_Work instructions_: I'd like the records transcribed exactly, leaving the images out.
BEGIN Given records
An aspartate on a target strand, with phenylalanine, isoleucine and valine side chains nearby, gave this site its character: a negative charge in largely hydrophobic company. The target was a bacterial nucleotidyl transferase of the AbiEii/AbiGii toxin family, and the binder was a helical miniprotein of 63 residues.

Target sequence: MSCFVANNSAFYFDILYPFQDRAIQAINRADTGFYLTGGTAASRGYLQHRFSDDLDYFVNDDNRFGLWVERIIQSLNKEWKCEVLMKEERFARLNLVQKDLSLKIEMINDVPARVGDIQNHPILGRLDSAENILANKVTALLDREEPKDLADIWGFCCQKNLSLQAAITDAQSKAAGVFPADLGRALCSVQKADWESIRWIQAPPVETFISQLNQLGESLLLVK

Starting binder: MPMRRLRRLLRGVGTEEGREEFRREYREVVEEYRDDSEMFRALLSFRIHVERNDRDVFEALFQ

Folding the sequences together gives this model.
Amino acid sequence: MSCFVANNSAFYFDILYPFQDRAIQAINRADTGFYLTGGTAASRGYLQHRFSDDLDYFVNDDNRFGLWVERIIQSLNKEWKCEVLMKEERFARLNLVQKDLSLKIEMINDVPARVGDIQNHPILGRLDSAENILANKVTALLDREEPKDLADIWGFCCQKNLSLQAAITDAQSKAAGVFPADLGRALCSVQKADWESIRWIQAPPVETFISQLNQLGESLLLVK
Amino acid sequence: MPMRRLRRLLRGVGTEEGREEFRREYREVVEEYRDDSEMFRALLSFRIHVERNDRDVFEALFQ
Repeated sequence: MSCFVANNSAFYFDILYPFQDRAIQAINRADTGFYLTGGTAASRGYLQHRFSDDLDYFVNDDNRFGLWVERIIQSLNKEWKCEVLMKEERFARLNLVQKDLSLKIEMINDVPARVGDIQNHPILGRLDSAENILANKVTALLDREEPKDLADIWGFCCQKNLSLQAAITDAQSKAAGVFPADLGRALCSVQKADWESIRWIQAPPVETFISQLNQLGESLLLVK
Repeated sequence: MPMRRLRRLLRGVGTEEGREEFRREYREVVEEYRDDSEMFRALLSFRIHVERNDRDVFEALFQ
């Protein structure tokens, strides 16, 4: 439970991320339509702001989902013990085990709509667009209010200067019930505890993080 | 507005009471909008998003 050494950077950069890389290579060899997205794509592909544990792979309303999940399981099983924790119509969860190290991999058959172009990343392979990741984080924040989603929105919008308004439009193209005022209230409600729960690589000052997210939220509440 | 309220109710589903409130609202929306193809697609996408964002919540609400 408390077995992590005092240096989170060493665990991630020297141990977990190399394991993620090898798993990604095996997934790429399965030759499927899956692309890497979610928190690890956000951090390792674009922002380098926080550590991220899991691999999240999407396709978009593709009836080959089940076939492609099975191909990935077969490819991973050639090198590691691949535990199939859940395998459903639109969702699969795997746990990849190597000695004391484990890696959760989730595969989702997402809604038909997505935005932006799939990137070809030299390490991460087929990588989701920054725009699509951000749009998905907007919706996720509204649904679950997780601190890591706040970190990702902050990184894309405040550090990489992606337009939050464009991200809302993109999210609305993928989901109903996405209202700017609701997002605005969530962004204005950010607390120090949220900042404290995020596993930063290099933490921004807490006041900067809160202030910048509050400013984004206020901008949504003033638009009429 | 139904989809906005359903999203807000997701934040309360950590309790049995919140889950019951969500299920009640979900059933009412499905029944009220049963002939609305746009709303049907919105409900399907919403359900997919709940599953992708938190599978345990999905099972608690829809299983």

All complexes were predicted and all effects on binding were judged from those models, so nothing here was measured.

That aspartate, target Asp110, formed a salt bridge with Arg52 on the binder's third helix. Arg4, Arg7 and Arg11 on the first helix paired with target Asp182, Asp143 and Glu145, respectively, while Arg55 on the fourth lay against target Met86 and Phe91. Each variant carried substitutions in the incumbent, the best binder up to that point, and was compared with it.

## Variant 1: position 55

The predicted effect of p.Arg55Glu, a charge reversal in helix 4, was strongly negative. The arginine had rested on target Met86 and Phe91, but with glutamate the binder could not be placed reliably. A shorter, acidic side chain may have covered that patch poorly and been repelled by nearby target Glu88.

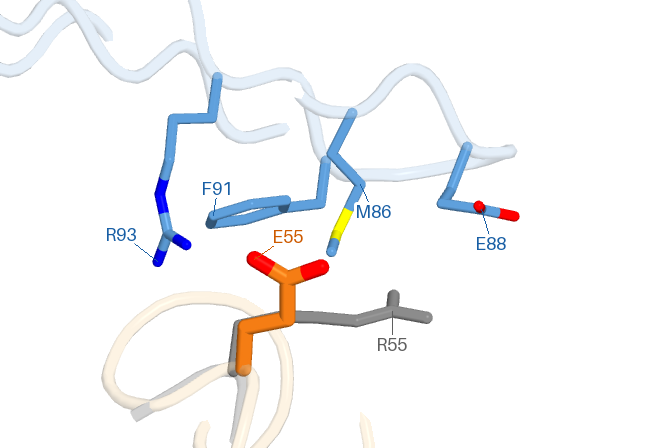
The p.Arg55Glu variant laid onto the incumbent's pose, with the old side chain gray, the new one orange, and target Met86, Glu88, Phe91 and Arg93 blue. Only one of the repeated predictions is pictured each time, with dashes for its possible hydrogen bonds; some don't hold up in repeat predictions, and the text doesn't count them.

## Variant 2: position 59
END Given records
_Answer to this task_:
An aspartate on a target strand, with phenylalanine, isoleucine and valine side chains nearby, gave this site its character: a negative charge in largely hydrophobic company. The target was a bacterial nucleotidyl transferase of the AbiEii/AbiGii toxin family, and the binder was a helical miniprotein of 63 residues.

Target sequence: MSCFVANNSAFYFDILYPFQDRAIQAINRADTGFYLTGGTAASRGYLQHRFSDDLDYFVNDDNRFGLWVERIIQSLNKEWKCEVLMKEERFARLNLVQKDLSLKIEMINDVPARVGDIQNHPILGRLDSAENILANKVTALLDREEPKDLADIWGFCCQKNLSLQAAITDAQSKAAGVFPADLGRALCSVQKADWESIRWIQAPPVETFISQLNQLGESLLLVK

Starting binder: MPMRRLRRLLRGVGTEEGREEFRREYREVVEEYRDDSEMFRALLSFRIHVERNDRDVFEALFQ

Folding the sequences together gives this model.
Amino acid sequence: MSCFVANNSAFYFDILYPFQDRAIQAINRADTGFYLTGGTAASRGYLQHRFSDDLDYFVNDDNRFGLWVERIIQSLNKEWKCEVLMKEERFARLNLVQKDLSLKIEMINDVPARVGDIQNHPILGRLDSAENILANKVTALLDREEPKDLADIWGFCCQKNLSLQAAITDAQSKAAGVFPADLGRALCSVQKADWESIRWIQAPPVETFISQLNQLGESLLLVK
Amino acid sequence: MPMRRLRRLLRGVGTEEGREEFRREYREVVEEYRDDSEMFRALLSFRIHVERNDRDVFEALFQ
Repeated sequence: MSCFVANNSAFYFDILYPFQDRAIQAINRADTGFYLTGGTAASRGYLQHRFSDDLDYFVNDDNRFGLWVERIIQSLNKEWKCEVLMKEERFARLNLVQKDLSLKIEMINDVPARVGDIQNHPILGRLDSAENILANKVTALLDREEPKDLADIWGFCCQKNLSLQAAITDAQSKAAGVFPADLGRALCSVQKADWESIRWIQAPPVETFISQLNQLGESLLLVK
Repeated sequence: MPMRRLRRLLRGVGTEEGREEFRREYREVVEEYRDDSEMFRALLSFRIHVERNDRDVFEALFQ
């Protein structure tokens, strides 16, 4: 439970991320339509702001989902013990085990709509667009209010200067019930505890993080 | 507005009471909008998003 050494950077950069890389290579060899997205794509592909544990792979309303999940399981099983924790119509969860190290991999058959172009990343392979990741984080924040989603929105919008308004439009193209005022209230409600729960690589000052997210939220509440 | 309220109710589903409130609202929306193809697609996408964002919540609400 408390077995992590005092240096989170060493665990991630020297141990977990190399394991993620090898798993990604095996997934790429399965030759499927899956692309890497979610928190690890956000951090390792674009922002380098926080550590991220899991691999999240999407396709978009593709009836080959089940076939492609099975191909990935077969490819991973050639090198590691691949535990199939859940395998459903639109969702699969795997746990990849190597000695004391484990890696959760989730595969989702997402809604038909997505935005932006799939990137070809030299390490991460087929990588989701920054725009699509951000749009998905907007919706996720509204649904679950997780601190890591706040970190990702902050990184894309405040550090990489992606337009939050464009991200809302993109999210609305993928989901109903996405209202700017609701997002605005969530962004204005950010607390120090949220900042404290995020596993930063290099933490921004807490006041900067809160202030910048509050400013984004206020901008949504003033638009009429 | 139904989809906005359903999203807000997701934040309360950590309790049995919140889950019951969500299920009640979900059933009412499905029944009220049963002939609305746009709303049907919105409900399907919403359900997919709940599953992708938190599978345990999905099972608690829809299983």

All complexes were predicted and all effects on binding were judged from those models, so nothing here was measured.

That aspartate, target Asp110, formed a salt bridge with Arg52 on the binder's third helix. Arg4, Arg7 and Arg11 on the first helix paired with target Asp182, Asp143 and Glu145, respectively, while Arg55 on the fourth lay against target Met86 and Phe91. Each variant carried substitutions in the incumbent, the best binder up to that point, and was compared with it.

## Variant 1: position 55

The predicted effect of p.Arg55Glu, a charge reversal in helix 4, was strongly negative. The arginine had rested on target Met86 and Phe91, but with glutamate the binder could not be placed reliably. A shorter, acidic side chain may have covered that patch poorly and been repelled by nearby target Glu88.

The p.Arg55Glu variant laid onto the incumbent's pose, with the old side chain gray, the new one orange, and target Met86, Glu88, Phe91 and Arg93 blue. Only one of the repeated predictions is pictured each time, with dashes for its possible hydrogen bonds; some don't hold up in repeat predictions, and the text doesn't count them.

## Variant 2: position 59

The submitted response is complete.